Your task is to filter the entries and copy every line containing the string "model".
SUPPLIED INFORMATION START
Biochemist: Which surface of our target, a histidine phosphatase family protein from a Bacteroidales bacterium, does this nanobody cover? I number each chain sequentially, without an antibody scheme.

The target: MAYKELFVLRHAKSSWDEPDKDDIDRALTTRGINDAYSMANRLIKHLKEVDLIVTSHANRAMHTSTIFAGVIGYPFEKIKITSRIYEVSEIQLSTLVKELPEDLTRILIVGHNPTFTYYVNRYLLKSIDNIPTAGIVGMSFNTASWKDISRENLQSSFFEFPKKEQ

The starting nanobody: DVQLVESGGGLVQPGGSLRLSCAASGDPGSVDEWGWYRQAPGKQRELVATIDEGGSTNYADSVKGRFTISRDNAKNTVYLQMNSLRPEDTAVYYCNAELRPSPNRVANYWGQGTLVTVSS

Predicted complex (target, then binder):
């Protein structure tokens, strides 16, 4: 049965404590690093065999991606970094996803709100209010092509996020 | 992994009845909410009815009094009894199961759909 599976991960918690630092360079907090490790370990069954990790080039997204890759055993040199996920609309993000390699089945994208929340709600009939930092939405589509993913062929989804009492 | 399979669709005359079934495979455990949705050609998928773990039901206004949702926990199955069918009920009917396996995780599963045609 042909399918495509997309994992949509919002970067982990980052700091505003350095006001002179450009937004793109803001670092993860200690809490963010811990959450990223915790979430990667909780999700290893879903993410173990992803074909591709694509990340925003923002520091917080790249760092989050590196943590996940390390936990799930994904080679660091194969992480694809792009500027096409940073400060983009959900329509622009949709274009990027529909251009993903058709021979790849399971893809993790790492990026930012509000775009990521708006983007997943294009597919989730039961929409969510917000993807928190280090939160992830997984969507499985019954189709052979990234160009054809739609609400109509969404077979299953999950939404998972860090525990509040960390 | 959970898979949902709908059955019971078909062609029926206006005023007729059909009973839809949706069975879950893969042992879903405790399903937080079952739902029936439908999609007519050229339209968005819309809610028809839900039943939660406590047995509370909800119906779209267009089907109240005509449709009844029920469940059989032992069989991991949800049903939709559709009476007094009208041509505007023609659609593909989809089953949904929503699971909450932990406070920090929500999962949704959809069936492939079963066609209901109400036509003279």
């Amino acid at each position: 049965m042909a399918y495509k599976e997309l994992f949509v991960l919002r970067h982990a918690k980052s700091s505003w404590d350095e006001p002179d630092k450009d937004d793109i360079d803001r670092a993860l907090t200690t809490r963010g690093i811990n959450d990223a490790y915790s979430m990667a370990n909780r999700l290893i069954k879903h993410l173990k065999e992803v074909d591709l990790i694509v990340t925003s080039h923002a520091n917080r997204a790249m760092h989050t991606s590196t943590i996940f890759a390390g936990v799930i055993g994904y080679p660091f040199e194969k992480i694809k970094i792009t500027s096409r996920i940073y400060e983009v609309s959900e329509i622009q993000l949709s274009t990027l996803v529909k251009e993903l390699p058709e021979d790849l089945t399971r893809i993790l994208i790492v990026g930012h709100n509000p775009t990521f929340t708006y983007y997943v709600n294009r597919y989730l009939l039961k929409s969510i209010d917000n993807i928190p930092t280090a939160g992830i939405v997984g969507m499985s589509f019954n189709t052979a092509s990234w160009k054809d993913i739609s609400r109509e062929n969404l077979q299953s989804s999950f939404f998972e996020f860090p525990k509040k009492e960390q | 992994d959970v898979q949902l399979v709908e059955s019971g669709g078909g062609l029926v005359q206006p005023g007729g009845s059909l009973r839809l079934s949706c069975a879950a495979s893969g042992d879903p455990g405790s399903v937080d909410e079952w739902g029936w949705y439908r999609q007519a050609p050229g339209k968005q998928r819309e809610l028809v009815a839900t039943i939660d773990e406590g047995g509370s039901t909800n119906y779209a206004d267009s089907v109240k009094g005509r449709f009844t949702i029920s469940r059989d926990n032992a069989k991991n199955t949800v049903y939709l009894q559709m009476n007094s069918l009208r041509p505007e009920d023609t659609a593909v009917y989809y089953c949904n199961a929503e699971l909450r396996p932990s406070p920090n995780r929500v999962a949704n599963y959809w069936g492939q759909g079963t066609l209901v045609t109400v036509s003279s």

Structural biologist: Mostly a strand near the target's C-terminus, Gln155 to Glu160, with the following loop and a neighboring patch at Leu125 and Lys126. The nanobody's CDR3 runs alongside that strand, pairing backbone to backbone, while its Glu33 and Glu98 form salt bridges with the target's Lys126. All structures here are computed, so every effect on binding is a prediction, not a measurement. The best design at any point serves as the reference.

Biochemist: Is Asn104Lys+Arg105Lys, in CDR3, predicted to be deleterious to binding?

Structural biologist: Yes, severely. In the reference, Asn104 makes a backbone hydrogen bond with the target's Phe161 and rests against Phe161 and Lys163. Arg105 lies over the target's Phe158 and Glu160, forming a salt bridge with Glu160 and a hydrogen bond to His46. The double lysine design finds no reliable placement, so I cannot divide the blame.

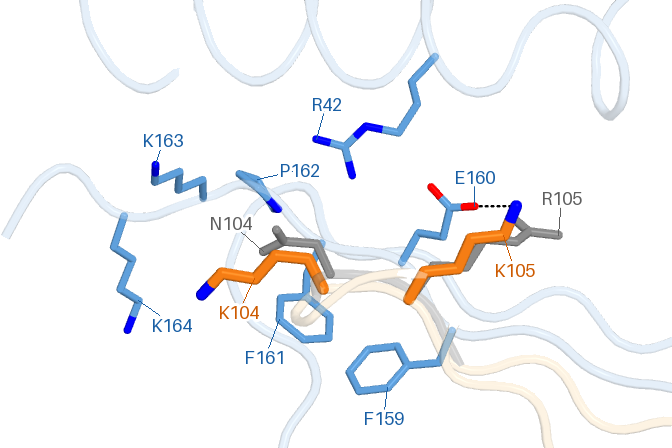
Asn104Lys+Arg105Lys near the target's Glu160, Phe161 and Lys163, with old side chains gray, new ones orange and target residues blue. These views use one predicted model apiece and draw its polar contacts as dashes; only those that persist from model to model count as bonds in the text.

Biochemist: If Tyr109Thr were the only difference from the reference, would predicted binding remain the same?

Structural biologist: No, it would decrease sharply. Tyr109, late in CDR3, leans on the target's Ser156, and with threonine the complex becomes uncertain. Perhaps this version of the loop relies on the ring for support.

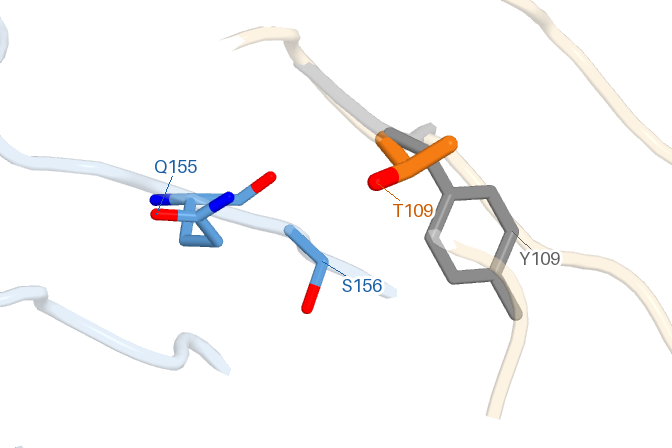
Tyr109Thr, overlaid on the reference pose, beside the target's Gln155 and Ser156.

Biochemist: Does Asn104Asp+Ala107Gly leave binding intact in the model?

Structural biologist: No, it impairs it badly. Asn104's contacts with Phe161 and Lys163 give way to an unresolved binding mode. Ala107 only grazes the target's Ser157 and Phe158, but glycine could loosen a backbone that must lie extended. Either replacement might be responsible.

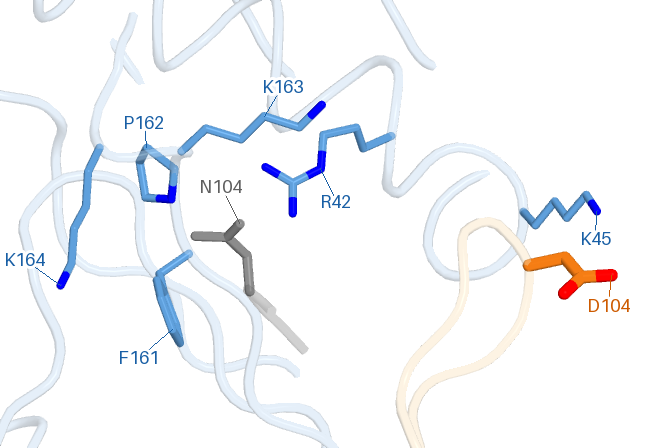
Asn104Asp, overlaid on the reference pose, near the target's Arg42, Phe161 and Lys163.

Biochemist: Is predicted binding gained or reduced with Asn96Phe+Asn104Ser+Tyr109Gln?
SUPPLIED INFORMATION END
- REPLY:
Asn104Lys+Arg105Lys near the target's Glu160, Phe161 and Lys163, with old side chains gray, new ones orange and target residues blue. These views use one predicted model apiece and draw its polar contacts as dashes; only those that persist from model to model count as bonds in the text.
Biochemist: Does Asn104Asp+Ala107Gly leave binding intact in the model?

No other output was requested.